Dorfstraße 12, 87637 Eisenberg-Zell

Highlights

  • Das Burgenmuseum Eisenberg wurde 1985 eröffnet und 2017 neu gestaltet.
  • Es zeigt Forschungsergebnisse zu den Burgen Eisenberg und Hohenfreyberg.
  • Die Ausstellung vermittelt Bau und Niedergang des Rittertums anschaulich.

Tipps

  • Das Burgenmuseum Eisenberg ist sehr kinderfreundlich gestaltet und eignet sich besonders für Familien mit Kindern.
  • Der Eintritt ist günstig und der Besuch lohnt sich besonders in Kombination mit einer Tour zu den nahegelegenen Burgruinen.
  • Ein informativer Film sowie ausgewählte Fundstücke vermitteln anschaulich die Geschichte der Burgen Eisenberg und Hohenfreyberg.

Eigenschaften

Bildung Kulturell Ganzjährig

Über Burgenmuseum Eisenberg

Das Burgenmuseum Eisenberg befindet sich im bayerischen Eisenberg-Zell und widmet sich der Geschichte der nahegelegenen Burgen Eisenberg und Hohenfreyberg.
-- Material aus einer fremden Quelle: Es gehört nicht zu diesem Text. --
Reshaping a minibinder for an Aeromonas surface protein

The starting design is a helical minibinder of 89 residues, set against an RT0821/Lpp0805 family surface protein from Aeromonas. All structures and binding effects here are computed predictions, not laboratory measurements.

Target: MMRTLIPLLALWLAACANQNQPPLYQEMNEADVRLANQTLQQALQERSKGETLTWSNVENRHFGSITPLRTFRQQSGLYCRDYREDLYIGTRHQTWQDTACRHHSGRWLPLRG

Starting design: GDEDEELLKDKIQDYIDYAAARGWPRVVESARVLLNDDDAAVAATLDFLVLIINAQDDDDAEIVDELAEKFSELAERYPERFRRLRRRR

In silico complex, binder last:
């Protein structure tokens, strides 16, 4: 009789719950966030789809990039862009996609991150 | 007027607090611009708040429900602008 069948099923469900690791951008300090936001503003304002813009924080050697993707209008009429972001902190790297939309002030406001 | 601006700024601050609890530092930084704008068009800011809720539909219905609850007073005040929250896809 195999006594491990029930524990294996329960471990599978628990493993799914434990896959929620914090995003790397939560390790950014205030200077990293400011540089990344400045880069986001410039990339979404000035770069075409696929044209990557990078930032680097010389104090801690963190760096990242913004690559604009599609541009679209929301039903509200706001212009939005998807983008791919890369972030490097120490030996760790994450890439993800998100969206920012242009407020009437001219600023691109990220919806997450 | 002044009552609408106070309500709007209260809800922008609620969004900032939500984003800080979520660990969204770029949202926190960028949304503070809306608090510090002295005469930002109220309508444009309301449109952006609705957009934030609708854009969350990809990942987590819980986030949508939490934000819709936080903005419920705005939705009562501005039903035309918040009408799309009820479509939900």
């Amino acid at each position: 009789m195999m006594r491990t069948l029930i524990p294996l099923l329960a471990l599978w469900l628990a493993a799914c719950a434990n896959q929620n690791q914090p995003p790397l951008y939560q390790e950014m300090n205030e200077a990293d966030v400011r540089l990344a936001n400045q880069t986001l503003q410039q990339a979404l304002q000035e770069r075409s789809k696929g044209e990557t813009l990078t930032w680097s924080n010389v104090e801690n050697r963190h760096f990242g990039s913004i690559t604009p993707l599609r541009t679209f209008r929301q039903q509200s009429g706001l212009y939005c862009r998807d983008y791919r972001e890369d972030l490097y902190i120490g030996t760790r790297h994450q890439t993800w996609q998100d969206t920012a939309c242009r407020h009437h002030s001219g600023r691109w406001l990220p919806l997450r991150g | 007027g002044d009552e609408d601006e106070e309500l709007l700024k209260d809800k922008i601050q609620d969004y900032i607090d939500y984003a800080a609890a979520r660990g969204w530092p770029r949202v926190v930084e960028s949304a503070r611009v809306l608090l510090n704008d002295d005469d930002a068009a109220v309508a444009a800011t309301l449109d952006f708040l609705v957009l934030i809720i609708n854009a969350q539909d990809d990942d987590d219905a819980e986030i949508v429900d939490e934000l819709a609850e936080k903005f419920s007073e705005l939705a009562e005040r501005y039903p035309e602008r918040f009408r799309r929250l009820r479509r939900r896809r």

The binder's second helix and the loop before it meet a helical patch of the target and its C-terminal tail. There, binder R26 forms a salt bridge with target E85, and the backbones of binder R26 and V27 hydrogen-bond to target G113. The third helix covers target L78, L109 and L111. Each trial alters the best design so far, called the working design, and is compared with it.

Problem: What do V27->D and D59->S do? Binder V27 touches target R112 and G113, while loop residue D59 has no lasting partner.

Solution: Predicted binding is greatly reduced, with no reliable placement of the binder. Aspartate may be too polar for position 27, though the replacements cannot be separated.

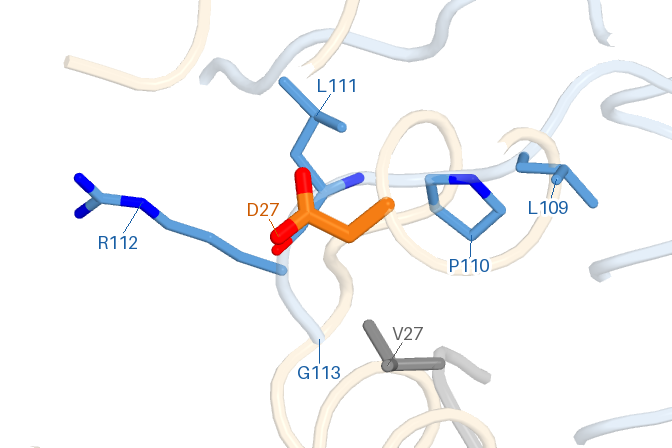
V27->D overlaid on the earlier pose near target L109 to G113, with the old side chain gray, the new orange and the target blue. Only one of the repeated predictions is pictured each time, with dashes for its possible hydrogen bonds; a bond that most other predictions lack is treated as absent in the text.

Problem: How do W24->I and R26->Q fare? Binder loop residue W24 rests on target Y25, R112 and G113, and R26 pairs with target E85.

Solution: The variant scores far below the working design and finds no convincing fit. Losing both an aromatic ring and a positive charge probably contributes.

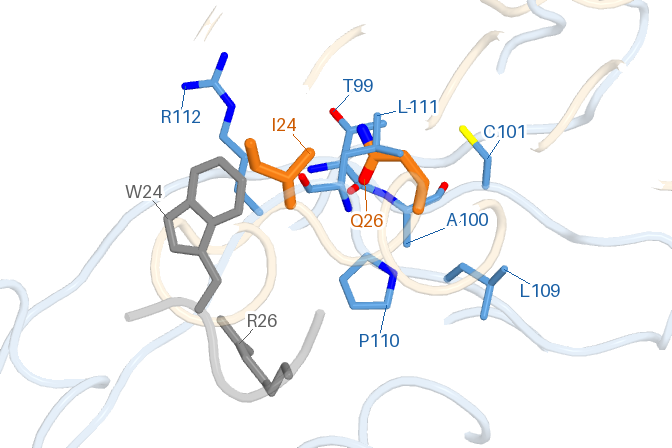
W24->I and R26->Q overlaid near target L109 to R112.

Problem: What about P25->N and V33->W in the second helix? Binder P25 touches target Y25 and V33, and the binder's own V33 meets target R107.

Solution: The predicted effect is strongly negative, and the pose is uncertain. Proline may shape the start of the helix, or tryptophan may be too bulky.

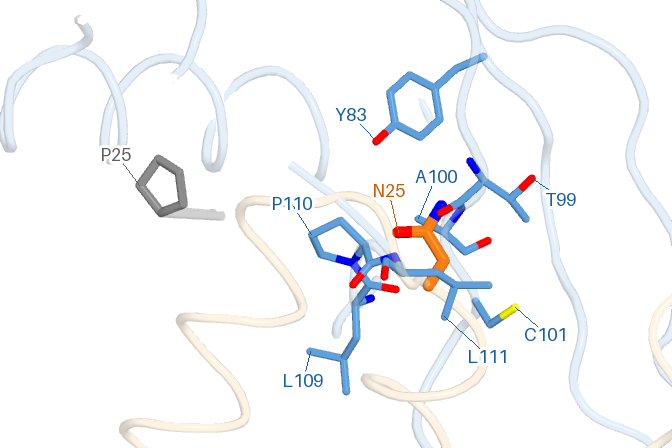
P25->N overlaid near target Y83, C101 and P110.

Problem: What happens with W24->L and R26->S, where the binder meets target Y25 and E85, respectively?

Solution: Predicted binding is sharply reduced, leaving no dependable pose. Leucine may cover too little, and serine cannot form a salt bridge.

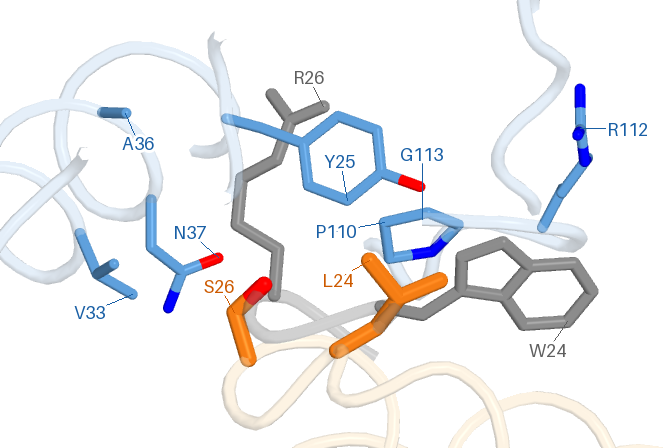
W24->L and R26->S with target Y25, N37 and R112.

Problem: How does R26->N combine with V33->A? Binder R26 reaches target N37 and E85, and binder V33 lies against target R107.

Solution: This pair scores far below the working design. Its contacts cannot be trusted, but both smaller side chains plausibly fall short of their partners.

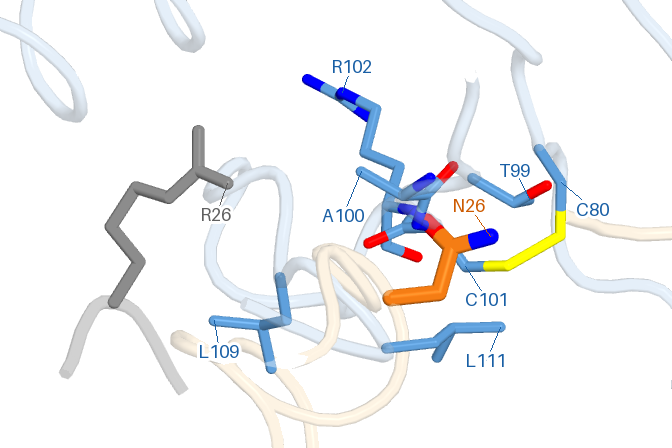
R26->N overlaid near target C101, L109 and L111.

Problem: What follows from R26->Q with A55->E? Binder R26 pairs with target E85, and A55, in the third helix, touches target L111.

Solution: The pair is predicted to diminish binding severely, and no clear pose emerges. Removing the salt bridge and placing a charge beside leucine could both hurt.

Es wurde 1985 eröffnet und im Jahr 2017 nach modernen museumspädagogischen Standards neu gestaltet. Die Präsentation erfolgt in fünf Themenräumen sowie einem Medienraum, in dem unter anderem ein informativer Film zu den Burgen gezeigt wird. Die Ausstellung zeigt ausgewählte Funde aus archäologischen Grabungen sowie bildhafte Inszenierungen, die den Aufstieg und Niedergang der Burgen und des Rittertums anschaulich darstellen. Besondere Aufmerksamkeit erhalten dabei auch jüngere Besucher durch spezielle Kinder-Stationen.

Die Burg Eisenberg wurde erstmals urkundlich erwähnt und war im Besitz des westallgäuischen Adelsgeschlechts von Hohenegg. Im Verlauf ihrer wechselvollen Geschichte geriet die Anlage mehrfach in militärische Auseinandersetzungen, wurde im Bauernkrieg beschädigt und später im Zuge des Dreißigjährigen Krieges niedergebrannt. Danach verfiel sie weitgehend. Erst ab 1980 gelang es dem örtlichen Burgenverein, das Gemäuer vor dem endgültigen Verfall zu bewahren. Die gleichnamige Burg Hohenfreyberg, nur wenige hundert Meter entfernt, entstand später im mittelalterlichen Stil und gilt heute als eine der letzten Burgneubauten dieser Zeit. Auch sie wurde im Laufe der Geschichte mehrfach umgebaut, militärisch genutzt und schließlich im Jahr 1646 durch die Tiroler Landesregierung in Brand gesetzt.

Das Museum vermittelt nicht nur Einblicke in die Baugeschichte und Funktion der Burgen, sondern auch in das Leben der damaligen Bewohner sowie die politischen und militärischen Zusammenhänge der Region. Die Ausstellung wird durch fachkundige Beratung der Landesstelle für nichtstaatliche Museen in Bayern begleitet. Mit einem Eintrittspreis von 2,50 Euro pro Person ist der Besuch kostengünstig. Kinder unter 14 Jahren haben freien Eintritt. Das Museum ist besonders für Familien mit Kindern geeignet und kann ideal mit einer Wanderung zu den Burgruinen oder einem Abstecher zur Schlossbergalm verbunden werden. Die nahegelegenen Ruinen bieten zudem einen malerischen Ausblick und laden zu einer anschließenden Erkundung ein.

Die Burgen Eisenberg und Hohenfreyberg stehen in enger Verbindung zur regionalen Geschichte und bilden zusammen mit weiteren Burgen im Allgäu ein Netzwerk mittelalterlicher Bauten. In diesem Kontext wird auch eine Burgenpartnerschaft mit dem angrenzenden Außerfern gepflegt, die den Erhalt und die Erforschung der Anlagen fördert. Das Burgenmuseum Eisenberg fungiert dabei als zentraler Informationspunkt und vermittelt sowohl für Einzelbesucher als auch für Gruppen einen fundierten Einblick in die Vergangenheit der beidseitigen Burgenlandschaft.